- **Assigned task**
The response should consist of every line below, unchanged.

START Stored data

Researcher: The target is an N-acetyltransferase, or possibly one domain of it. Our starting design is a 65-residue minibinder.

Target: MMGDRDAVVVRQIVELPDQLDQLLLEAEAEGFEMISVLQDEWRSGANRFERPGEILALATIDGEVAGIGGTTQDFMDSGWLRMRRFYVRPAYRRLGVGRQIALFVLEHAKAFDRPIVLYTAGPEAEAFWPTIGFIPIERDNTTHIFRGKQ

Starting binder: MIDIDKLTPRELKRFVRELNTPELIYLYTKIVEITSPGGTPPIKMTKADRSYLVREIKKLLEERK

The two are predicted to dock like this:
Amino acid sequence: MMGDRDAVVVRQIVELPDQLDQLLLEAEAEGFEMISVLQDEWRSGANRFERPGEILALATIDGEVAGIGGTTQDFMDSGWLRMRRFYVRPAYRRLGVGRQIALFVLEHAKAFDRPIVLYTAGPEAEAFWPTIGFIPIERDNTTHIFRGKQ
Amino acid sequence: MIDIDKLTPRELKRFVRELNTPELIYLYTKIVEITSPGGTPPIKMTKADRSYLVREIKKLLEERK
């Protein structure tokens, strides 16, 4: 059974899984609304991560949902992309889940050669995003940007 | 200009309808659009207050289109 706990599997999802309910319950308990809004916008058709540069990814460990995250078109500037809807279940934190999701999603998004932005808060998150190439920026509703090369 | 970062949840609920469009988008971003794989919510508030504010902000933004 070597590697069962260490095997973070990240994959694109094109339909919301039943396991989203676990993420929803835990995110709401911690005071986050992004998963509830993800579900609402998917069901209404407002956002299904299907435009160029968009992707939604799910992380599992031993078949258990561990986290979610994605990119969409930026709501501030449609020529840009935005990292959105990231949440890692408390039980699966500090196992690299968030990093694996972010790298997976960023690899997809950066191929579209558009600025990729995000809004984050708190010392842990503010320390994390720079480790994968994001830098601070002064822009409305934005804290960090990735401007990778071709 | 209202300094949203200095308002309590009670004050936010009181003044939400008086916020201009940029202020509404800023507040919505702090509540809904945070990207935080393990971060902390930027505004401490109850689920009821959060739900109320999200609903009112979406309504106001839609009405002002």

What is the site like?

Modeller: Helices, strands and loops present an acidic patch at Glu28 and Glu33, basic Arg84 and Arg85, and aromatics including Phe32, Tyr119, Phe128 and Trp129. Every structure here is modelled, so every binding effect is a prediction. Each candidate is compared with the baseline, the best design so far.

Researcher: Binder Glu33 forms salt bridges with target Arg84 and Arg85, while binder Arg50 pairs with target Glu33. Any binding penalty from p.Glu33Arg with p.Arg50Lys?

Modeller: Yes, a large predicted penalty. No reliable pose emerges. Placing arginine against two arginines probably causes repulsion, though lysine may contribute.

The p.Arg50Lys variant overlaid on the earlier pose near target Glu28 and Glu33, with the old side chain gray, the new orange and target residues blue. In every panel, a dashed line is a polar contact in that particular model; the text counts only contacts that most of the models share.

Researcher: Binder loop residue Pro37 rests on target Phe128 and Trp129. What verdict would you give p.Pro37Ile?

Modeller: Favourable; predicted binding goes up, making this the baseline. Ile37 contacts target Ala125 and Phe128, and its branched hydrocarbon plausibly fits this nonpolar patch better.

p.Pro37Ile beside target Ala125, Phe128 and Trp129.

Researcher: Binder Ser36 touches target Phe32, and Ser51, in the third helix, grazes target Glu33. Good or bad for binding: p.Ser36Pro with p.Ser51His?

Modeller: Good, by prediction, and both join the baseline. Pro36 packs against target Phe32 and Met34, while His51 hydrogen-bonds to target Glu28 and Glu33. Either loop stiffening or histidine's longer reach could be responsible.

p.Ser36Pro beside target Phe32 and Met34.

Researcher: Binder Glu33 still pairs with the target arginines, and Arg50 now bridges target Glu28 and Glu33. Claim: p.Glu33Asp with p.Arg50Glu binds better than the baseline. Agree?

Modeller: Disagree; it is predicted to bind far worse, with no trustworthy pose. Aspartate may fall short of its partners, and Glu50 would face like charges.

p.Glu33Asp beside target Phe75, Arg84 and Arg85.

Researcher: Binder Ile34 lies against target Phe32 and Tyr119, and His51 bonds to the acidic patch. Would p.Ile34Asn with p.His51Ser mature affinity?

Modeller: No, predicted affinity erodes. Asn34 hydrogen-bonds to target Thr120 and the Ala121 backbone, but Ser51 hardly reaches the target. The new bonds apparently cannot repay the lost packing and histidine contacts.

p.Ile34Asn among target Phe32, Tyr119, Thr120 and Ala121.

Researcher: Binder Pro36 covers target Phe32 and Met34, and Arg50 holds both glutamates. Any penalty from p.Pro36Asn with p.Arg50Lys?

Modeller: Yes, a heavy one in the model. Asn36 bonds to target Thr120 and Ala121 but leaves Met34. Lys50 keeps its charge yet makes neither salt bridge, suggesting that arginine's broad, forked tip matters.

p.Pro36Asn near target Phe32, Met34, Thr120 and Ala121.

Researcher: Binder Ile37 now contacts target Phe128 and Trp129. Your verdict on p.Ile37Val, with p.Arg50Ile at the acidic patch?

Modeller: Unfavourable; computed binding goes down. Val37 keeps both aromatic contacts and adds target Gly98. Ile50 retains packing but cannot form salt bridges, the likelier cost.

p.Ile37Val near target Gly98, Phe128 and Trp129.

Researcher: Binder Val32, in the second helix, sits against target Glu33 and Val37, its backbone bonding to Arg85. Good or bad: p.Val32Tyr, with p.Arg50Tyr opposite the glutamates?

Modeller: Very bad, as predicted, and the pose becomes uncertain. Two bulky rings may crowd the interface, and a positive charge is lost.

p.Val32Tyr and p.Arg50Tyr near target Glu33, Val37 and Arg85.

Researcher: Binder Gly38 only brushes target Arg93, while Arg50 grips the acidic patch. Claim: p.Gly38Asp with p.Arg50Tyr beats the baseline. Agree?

END Stored data

- **Answer section**
Researcher: The target is an N-acetyltransferase, or possibly one domain of it. Our starting design is a 65-residue minibinder.

Target: MMGDRDAVVVRQIVELPDQLDQLLLEAEAEGFEMISVLQDEWRSGANRFERPGEILALATIDGEVAGIGGTTQDFMDSGWLRMRRFYVRPAYRRLGVGRQIALFVLEHAKAFDRPIVLYTAGPEAEAFWPTIGFIPIERDNTTHIFRGKQ

Starting binder: MIDIDKLTPRELKRFVRELNTPELIYLYTKIVEITSPGGTPPIKMTKADRSYLVREIKKLLEERK

The two are predicted to dock like this:
Amino acid sequence: MMGDRDAVVVRQIVELPDQLDQLLLEAEAEGFEMISVLQDEWRSGANRFERPGEILALATIDGEVAGIGGTTQDFMDSGWLRMRRFYVRPAYRRLGVGRQIALFVLEHAKAFDRPIVLYTAGPEAEAFWPTIGFIPIERDNTTHIFRGKQ
Amino acid sequence: MIDIDKLTPRELKRFVRELNTPELIYLYTKIVEITSPGGTPPIKMTKADRSYLVREIKKLLEERK
């Protein structure tokens, strides 16, 4: 059974899984609304991560949902992309889940050669995003940007 | 200009309808659009207050289109 706990599997999802309910319950308990809004916008058709540069990814460990995250078109500037809807279940934190999701999603998004932005808060998150190439920026509703090369 | 970062949840609920469009988008971003794989919510508030504010902000933004 070597590697069962260490095997973070990240994959694109094109339909919301039943396991989203676990993420929803835990995110709401911690005071986050992004998963509830993800579900609402998917069901209404407002956002299904299907435009160029968009992707939604799910992380599992031993078949258990561990986290979610994605990119969409930026709501501030449609020529840009935005990292959105990231949440890692408390039980699966500090196992690299968030990093694996972010790298997976960023690899997809950066191929579209558009600025990729995000809004984050708190010392842990503010320390994390720079480790994968994001830098601070002064822009409305934005804290960090990735401007990778071709 | 209202300094949203200095308002309590009670004050936010009181003044939400008086916020201009940029202020509404800023507040919505702090509540809904945070990207935080393990971060902390930027505004401490109850689920009821959060739900109320999200609903009112979406309504106001839609009405002002």

What is the site like?

Modeller: Helices, strands and loops present an acidic patch at Glu28 and Glu33, basic Arg84 and Arg85, and aromatics including Phe32, Tyr119, Phe128 and Trp129. Every structure here is modelled, so every binding effect is a prediction. Each candidate is compared with the baseline, the best design so far.

Researcher: Binder Glu33 forms salt bridges with target Arg84 and Arg85, while binder Arg50 pairs with target Glu33. Any binding penalty from p.Glu33Arg with p.Arg50Lys?

Modeller: Yes, a large predicted penalty. No reliable pose emerges. Placing arginine against two arginines probably causes repulsion, though lysine may contribute.

The p.Arg50Lys variant overlaid on the earlier pose near target Glu28 and Glu33, with the old side chain gray, the new orange and target residues blue. In every panel, a dashed line is a polar contact in that particular model; the text counts only contacts that most of the models share.

Researcher: Binder loop residue Pro37 rests on target Phe128 and Trp129. What verdict would you give p.Pro37Ile?

Modeller: Favourable; predicted binding goes up, making this the baseline. Ile37 contacts target Ala125 and Phe128, and its branched hydrocarbon plausibly fits this nonpolar patch better.

p.Pro37Ile beside target Ala125, Phe128 and Trp129.

Researcher: Binder Ser36 touches target Phe32, and Ser51, in the third helix, grazes target Glu33. Good or bad for binding: p.Ser36Pro with p.Ser51His?

Modeller: Good, by prediction, and both join the baseline. Pro36 packs against target Phe32 and Met34, while His51 hydrogen-bonds to target Glu28 and Glu33. Either loop stiffening or histidine's longer reach could be responsible.

p.Ser36Pro beside target Phe32 and Met34.

Researcher: Binder Glu33 still pairs with the target arginines, and Arg50 now bridges target Glu28 and Glu33. Claim: p.Glu33Asp with p.Arg50Glu binds better than the baseline. Agree?

Modeller: Disagree; it is predicted to bind far worse, with no trustworthy pose. Aspartate may fall short of its partners, and Glu50 would face like charges.

p.Glu33Asp beside target Phe75, Arg84 and Arg85.

Researcher: Binder Ile34 lies against target Phe32 and Tyr119, and His51 bonds to the acidic patch. Would p.Ile34Asn with p.His51Ser mature affinity?

Modeller: No, predicted affinity erodes. Asn34 hydrogen-bonds to target Thr120 and the Ala121 backbone, but Ser51 hardly reaches the target. The new bonds apparently cannot repay the lost packing and histidine contacts.

p.Ile34Asn among target Phe32, Tyr119, Thr120 and Ala121.

Researcher: Binder Pro36 covers target Phe32 and Met34, and Arg50 holds both glutamates. Any penalty from p.Pro36Asn with p.Arg50Lys?

Modeller: Yes, a heavy one in the model. Asn36 bonds to target Thr120 and Ala121 but leaves Met34. Lys50 keeps its charge yet makes neither salt bridge, suggesting that arginine's broad, forked tip matters.

p.Pro36Asn near target Phe32, Met34, Thr120 and Ala121.

Researcher: Binder Ile37 now contacts target Phe128 and Trp129. Your verdict on p.Ile37Val, with p.Arg50Ile at the acidic patch?

Modeller: Unfavourable; computed binding goes down. Val37 keeps both aromatic contacts and adds target Gly98. Ile50 retains packing but cannot form salt bridges, the likelier cost.

p.Ile37Val near target Gly98, Phe128 and Trp129.

Researcher: Binder Val32, in the second helix, sits against target Glu33 and Val37, its backbone bonding to Arg85. Good or bad: p.Val32Tyr, with p.Arg50Tyr opposite the glutamates?

Modeller: Very bad, as predicted, and the pose becomes uncertain. Two bulky rings may crowd the interface, and a positive charge is lost.

p.Val32Tyr and p.Arg50Tyr near target Glu33, Val37 and Arg85.

Researcher: Binder Gly38 only brushes target Arg93, while Arg50 grips the acidic patch. Claim: p.Gly38Asp with p.Arg50Tyr beats the baseline. Agree?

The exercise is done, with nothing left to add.